Wann wir einen Raum als thermisch behaglich empfinden, hängt von vielen unterschiedlichen Einflüssen, also auch von unserer körperlichen Verfassung, der Art der Tätigkeit und der Bekleidung, ab. Damit kann der gleiche Raum im gleichen Zustand für die einen als zu warm und für die anderen als zu kalt empfunden werden. Diese unterschiedliche Wahrnehmung bezieht sich jedoch größtenteils nur auf die empfundene Temperatur, die je nach Bewegungsintensität und Kleidung eher bei 16°C oder bei 24°C als angenehm empfunden wird. [mehr zur thermischen Behaglichkeit]

Vor allem an Tagen mit sehr niedriger Außentemperatur ist diese empfundene Temperatur nicht immer identisch mit der vom Thermometer gemessenen Temperatur der Luft in der Nähe der Wand, an der das Thermometer hängt. Diese Unterschiede sind in Gebäuden mit unzureichendem Wärmeschutz am deutlichsten ausgeprägt. Der starke Wärmeabfluss durch die Umfassungsflächen (also durch die Wände und die Fenster und durch den Fußboden oder die Decke) führt dazu, dass die Temperaturen dieser Oberflächen ständig mehrere Grad unterhalb der Lufttemperatur liegen und unser Körper deshalb in diese Richtung besonders viel Wärme abstrahlt.

Um dieses Ungleichgewicht zu kompensieren, vor allem aber auch um die große Menge der nach außen abgegebenen Wärme in den Raum nachzuliefern, müssen die Heizkörper fast durchgängig bei hohen Temperaturen betrieben werden. So kann der Raum gleichzeitig als zu warm und zu kalt empfunden werden und wir nehmen einen Zug wahr, auch wenn sich die Luft nicht sehr stark bewegt. Die größte Menge der aufgewendeten Heizenergie dient dann nicht der Steigerung unserer Behaglichkeit sondern der Beheizung der Umgebung des Gebäudes.

In Gebäuden mit gutem Wärmeschutz ist der Wärmeabfluss durch die Umfassungsflächen dagegen deutlich geringer. Damit liegt auch die Oberflächentemperatur dieser Flächen nur wenig unterhalb der Lufttemperatur. Die Heizkörper können bei einer Temperatur betrieben werden, die nur leicht oberhalb der Lufttemperatur liegt. Durch diese viel besser übereinstimmenden Temperaturen der Luft und der Oberfllächen muss der Raum nur auf eine geringere Lufttemperatur als ein Raum mit unzureichendem Wärmeschutz geheizt werden (z.B. auf 20°C statt auf 22°C) um ein akzeptables Niveau an thermischer Behaglichkeit zu bieten.
Durch einen guten Wärmeschutz fällt auch die Heizperiode kürzer aus.

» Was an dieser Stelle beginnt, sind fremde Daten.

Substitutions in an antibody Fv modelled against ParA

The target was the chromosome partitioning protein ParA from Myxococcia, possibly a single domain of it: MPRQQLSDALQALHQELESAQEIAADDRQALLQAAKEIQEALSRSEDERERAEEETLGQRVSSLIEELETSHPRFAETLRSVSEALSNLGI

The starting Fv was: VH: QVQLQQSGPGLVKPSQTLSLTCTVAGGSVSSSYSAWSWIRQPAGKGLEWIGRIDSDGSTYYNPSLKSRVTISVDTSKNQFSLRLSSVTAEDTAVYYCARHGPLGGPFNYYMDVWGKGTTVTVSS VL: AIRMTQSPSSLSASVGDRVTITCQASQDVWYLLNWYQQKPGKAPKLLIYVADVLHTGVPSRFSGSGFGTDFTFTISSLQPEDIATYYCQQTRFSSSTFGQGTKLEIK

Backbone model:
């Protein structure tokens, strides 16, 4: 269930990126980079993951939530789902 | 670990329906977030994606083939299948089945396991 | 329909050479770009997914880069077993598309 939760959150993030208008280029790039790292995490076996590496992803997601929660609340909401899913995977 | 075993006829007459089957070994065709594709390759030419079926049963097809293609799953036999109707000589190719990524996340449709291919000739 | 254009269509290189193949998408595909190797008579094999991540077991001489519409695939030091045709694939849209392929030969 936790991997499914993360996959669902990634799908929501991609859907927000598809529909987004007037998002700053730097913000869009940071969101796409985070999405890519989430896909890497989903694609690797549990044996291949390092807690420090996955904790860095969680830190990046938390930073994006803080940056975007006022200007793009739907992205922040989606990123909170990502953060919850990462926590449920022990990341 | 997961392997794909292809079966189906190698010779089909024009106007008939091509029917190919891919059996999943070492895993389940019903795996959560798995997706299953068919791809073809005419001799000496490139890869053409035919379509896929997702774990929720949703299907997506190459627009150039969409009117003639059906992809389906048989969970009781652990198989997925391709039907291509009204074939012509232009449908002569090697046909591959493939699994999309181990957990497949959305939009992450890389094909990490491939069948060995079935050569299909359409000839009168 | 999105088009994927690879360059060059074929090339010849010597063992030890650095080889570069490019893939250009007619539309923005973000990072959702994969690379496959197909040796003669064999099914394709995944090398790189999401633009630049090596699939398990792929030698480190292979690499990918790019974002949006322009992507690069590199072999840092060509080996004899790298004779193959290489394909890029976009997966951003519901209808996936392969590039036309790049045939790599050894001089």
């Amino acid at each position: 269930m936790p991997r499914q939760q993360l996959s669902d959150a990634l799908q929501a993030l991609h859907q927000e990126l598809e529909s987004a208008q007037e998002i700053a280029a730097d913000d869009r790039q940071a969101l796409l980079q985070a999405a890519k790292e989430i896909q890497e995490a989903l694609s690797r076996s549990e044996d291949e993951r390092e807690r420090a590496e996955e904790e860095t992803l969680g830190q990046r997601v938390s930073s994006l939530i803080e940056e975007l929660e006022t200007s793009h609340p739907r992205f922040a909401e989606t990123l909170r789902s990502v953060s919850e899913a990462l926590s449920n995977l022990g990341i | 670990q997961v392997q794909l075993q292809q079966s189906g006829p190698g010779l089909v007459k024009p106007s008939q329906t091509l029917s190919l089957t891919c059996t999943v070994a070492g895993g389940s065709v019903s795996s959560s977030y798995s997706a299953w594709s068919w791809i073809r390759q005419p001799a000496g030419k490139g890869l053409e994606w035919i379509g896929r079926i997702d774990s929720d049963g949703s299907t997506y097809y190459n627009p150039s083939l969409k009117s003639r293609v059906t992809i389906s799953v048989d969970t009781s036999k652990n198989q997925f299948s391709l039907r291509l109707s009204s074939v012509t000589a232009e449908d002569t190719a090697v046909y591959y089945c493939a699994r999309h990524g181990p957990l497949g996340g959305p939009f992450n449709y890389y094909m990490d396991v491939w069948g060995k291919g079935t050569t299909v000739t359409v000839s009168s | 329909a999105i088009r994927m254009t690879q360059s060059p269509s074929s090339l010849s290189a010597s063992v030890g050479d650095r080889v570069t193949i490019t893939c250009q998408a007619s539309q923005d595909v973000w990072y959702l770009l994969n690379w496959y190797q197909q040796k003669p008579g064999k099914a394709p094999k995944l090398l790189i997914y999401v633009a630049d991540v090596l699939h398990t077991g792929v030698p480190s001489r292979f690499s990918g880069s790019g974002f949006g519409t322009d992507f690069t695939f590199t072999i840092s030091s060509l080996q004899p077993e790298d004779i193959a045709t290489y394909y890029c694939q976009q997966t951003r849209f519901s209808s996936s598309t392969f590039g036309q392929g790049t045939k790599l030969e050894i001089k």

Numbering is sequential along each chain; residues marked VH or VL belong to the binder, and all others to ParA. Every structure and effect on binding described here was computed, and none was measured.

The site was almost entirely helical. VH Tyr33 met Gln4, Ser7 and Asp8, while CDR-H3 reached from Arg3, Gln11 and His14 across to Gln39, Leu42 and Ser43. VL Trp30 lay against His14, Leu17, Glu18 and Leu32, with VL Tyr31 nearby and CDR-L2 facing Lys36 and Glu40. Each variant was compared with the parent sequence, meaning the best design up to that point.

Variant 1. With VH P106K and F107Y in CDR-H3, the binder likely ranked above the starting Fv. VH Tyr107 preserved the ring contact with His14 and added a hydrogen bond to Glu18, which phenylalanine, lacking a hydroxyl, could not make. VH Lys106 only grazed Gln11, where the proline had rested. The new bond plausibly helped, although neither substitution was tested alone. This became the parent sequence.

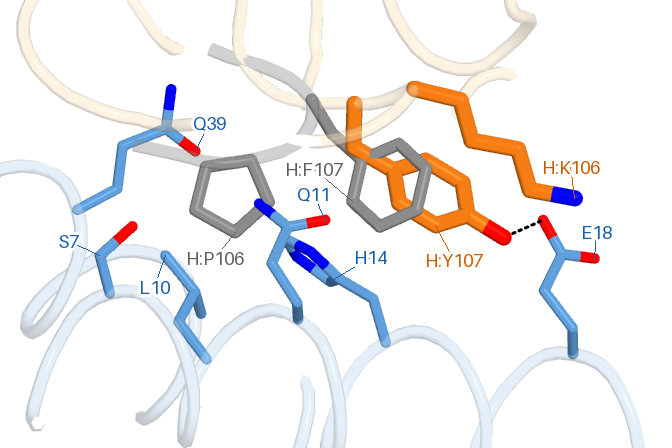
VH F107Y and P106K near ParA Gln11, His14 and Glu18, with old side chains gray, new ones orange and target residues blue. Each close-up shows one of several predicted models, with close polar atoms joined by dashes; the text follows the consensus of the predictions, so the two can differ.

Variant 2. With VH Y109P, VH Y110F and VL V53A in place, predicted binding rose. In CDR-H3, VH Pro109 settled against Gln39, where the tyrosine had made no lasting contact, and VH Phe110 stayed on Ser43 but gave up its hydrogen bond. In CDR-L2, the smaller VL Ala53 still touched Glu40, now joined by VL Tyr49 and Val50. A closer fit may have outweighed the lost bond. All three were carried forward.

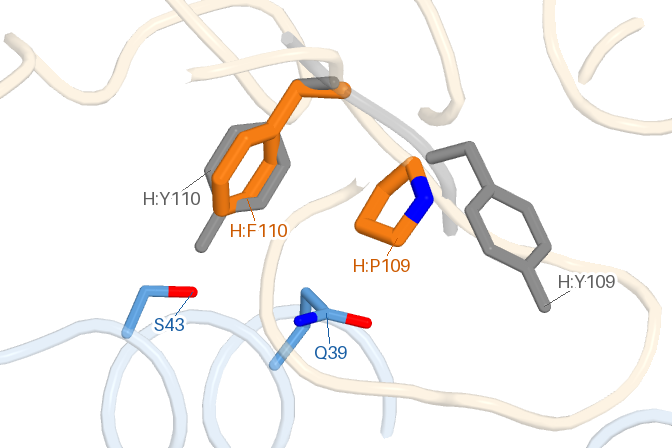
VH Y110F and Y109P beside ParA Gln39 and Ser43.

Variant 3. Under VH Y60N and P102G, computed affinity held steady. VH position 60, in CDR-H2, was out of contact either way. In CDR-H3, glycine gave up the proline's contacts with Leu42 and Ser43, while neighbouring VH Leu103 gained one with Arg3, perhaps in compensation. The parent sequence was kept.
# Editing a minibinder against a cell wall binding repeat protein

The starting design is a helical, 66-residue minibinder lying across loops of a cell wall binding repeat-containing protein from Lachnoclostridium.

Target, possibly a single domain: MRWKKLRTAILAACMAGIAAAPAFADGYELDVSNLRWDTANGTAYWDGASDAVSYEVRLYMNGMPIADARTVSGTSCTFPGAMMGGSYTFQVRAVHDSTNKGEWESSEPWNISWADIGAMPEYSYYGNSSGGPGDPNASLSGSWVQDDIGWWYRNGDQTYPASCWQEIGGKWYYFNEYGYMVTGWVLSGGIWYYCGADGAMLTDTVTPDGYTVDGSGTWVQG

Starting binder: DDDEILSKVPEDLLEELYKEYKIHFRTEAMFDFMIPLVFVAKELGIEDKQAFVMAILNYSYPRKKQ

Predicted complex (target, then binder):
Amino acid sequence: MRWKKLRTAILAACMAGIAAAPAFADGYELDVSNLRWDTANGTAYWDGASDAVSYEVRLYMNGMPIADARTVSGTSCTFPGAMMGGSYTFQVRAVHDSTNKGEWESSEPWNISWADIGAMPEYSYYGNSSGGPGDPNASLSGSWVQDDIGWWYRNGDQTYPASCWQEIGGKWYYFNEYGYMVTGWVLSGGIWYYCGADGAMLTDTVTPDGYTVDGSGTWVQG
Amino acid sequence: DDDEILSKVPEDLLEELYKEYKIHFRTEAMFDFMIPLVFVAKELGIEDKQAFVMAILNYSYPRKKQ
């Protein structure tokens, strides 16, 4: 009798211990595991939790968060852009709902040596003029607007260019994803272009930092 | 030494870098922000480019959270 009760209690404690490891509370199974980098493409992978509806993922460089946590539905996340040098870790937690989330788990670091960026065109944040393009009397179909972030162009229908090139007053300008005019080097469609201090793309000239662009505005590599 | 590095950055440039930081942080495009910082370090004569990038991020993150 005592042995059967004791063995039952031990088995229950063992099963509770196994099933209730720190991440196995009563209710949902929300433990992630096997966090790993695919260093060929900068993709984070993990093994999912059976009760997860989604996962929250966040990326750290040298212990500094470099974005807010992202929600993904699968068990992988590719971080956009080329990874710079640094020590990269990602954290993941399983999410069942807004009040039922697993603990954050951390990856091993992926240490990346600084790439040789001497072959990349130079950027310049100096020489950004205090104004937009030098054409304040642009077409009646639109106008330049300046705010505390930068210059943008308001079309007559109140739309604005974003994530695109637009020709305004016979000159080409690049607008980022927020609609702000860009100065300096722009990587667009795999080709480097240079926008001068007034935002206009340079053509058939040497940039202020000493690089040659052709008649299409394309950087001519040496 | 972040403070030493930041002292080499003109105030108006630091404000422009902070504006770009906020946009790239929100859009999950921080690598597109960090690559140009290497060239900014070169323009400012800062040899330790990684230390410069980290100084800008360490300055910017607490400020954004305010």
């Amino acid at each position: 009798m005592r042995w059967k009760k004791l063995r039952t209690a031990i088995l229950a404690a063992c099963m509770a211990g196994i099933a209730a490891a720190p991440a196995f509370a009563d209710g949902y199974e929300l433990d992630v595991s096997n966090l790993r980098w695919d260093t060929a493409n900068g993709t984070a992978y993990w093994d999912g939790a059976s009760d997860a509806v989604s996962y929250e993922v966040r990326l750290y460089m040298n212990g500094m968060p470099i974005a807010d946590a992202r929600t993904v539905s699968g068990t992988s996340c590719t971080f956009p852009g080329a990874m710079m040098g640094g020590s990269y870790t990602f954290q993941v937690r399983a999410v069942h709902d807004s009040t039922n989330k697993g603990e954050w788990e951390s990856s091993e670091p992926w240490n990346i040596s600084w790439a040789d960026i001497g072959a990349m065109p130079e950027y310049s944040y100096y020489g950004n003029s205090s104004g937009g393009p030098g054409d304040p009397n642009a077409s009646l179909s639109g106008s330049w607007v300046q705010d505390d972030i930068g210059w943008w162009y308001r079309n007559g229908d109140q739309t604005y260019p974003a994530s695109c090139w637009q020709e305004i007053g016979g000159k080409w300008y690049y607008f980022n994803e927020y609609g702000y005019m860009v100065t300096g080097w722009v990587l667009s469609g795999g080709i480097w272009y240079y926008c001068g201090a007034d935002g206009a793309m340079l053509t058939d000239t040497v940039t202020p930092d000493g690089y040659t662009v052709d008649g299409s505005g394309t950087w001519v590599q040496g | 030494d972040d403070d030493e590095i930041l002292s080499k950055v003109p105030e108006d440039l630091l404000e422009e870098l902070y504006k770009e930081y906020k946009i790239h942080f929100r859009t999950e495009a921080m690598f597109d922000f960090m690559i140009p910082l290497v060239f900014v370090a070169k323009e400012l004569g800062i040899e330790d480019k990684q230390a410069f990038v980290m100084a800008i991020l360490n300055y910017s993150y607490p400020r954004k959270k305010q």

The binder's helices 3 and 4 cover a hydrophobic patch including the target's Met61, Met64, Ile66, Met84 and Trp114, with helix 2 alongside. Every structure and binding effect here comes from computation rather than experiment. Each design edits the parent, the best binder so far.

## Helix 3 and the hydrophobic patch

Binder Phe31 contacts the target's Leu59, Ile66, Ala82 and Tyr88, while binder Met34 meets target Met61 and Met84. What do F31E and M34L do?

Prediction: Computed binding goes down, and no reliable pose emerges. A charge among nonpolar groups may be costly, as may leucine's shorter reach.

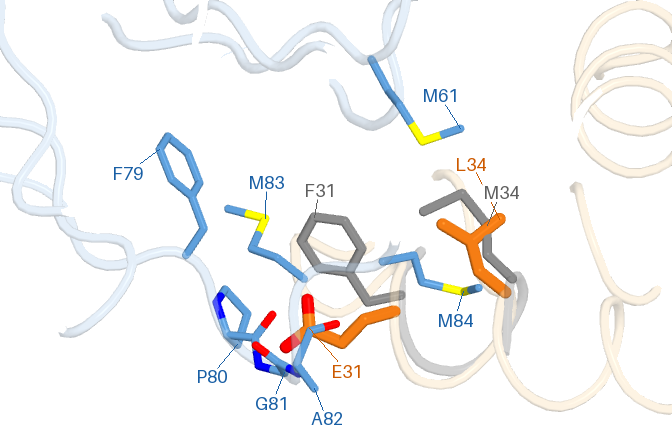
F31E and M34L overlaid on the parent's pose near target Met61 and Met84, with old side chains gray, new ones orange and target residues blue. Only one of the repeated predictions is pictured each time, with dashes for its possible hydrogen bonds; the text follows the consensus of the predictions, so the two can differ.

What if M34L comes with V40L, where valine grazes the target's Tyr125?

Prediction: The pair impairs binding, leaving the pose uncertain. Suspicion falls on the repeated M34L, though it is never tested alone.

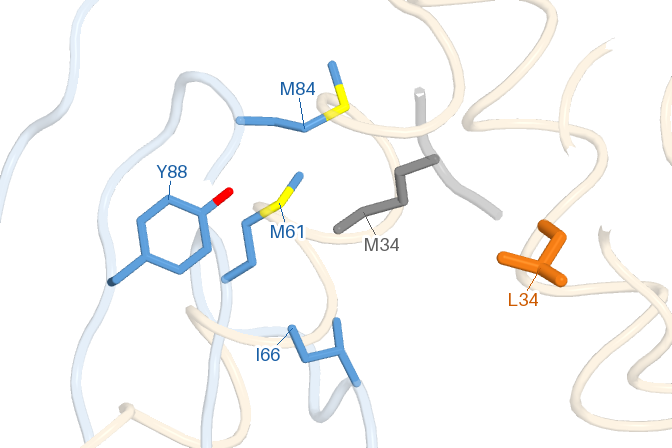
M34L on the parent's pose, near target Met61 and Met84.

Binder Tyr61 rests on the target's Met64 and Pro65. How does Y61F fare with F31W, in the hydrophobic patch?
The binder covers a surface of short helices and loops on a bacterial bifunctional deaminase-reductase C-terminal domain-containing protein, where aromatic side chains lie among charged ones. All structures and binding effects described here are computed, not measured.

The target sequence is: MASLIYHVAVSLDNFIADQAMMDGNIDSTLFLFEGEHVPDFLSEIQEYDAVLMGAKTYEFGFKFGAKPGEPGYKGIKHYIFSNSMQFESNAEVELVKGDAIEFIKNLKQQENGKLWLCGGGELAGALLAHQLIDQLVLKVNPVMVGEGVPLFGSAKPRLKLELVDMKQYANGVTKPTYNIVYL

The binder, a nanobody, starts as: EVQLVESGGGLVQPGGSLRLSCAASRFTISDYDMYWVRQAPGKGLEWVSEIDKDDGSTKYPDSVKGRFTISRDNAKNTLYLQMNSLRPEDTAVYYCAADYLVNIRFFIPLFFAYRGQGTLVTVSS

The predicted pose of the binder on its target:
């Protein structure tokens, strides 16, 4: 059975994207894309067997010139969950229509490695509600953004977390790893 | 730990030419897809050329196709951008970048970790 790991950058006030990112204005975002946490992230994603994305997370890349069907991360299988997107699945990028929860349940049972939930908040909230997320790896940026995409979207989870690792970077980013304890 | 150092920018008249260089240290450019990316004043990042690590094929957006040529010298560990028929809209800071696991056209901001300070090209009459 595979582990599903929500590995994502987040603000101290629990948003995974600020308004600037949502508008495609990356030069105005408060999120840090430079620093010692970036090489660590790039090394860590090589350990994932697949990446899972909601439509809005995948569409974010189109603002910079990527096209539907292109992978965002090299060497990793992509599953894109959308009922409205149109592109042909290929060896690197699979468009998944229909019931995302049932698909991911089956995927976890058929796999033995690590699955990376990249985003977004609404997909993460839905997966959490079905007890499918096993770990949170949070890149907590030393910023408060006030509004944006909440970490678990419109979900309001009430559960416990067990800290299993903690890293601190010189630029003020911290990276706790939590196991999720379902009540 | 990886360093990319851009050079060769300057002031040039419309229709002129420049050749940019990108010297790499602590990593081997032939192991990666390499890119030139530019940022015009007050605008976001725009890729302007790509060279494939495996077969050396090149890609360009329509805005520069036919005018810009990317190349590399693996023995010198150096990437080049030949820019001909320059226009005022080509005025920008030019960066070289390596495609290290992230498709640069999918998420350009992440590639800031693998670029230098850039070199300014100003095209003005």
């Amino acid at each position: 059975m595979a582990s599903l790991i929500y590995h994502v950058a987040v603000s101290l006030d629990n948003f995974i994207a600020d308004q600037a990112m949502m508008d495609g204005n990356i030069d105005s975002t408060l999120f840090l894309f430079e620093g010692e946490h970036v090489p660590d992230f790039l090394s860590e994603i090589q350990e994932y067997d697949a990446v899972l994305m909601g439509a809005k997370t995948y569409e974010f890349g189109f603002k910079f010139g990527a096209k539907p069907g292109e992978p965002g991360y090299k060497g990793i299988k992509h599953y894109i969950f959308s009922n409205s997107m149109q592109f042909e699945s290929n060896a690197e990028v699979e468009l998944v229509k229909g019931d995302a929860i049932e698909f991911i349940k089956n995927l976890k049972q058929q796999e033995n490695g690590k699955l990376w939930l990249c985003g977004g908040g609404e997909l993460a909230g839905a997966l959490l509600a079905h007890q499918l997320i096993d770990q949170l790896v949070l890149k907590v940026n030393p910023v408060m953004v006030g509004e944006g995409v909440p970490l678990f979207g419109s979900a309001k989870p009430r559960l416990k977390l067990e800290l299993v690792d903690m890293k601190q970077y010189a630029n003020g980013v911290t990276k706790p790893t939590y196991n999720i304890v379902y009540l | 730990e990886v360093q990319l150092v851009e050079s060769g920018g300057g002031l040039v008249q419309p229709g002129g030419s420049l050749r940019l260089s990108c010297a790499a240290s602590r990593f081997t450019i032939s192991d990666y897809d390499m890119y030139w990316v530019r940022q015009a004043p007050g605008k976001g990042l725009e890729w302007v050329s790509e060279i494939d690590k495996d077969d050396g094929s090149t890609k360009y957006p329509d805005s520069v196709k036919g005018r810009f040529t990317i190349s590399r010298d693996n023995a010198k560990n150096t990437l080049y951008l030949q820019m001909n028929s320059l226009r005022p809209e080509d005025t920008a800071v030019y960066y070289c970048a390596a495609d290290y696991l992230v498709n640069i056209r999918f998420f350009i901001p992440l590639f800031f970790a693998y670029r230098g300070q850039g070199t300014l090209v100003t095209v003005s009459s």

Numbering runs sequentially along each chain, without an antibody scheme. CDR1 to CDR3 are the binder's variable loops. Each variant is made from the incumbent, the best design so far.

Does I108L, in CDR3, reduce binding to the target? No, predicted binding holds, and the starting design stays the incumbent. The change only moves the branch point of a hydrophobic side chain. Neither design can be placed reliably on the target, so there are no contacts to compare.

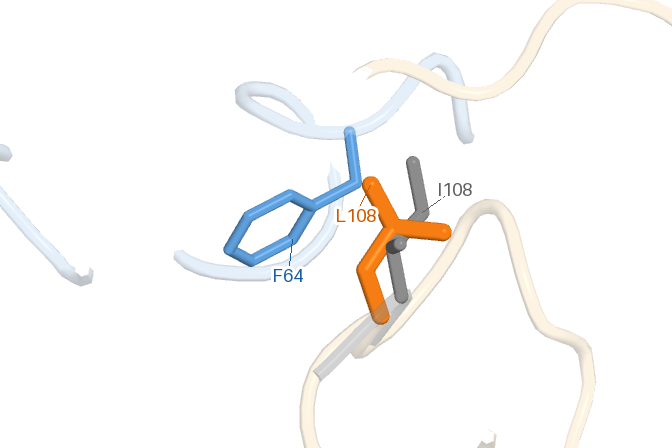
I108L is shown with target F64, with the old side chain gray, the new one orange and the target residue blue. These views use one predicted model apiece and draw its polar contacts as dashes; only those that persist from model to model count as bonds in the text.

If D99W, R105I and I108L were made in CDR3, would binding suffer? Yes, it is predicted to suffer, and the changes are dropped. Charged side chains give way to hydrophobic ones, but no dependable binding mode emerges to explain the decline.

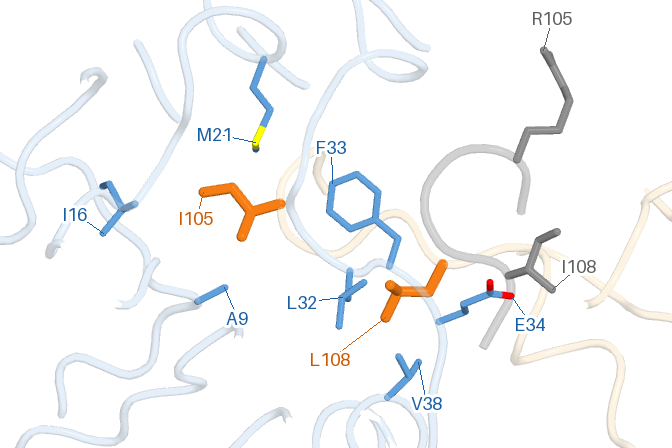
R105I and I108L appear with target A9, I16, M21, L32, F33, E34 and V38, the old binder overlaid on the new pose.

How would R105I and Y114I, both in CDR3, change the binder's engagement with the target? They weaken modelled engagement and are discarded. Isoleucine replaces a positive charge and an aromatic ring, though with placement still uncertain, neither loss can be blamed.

Die durch die Nutzung in den Raum eingebrachte Wärme (Körperwärme und Abwärme von Geräten) und ggf. auch die Strahlungswärme durch die Sonne bleiben länger im Raum und sorgen dort auch in der Übergangszeit für angenehme Temperaturen - ohne dass die Heizung laufen müsste.

Zusammengefasst: Mit der Verbesserung des Wärmeschutzes sparen Sie wertvolle Energie und können Ihren Komfort steigern.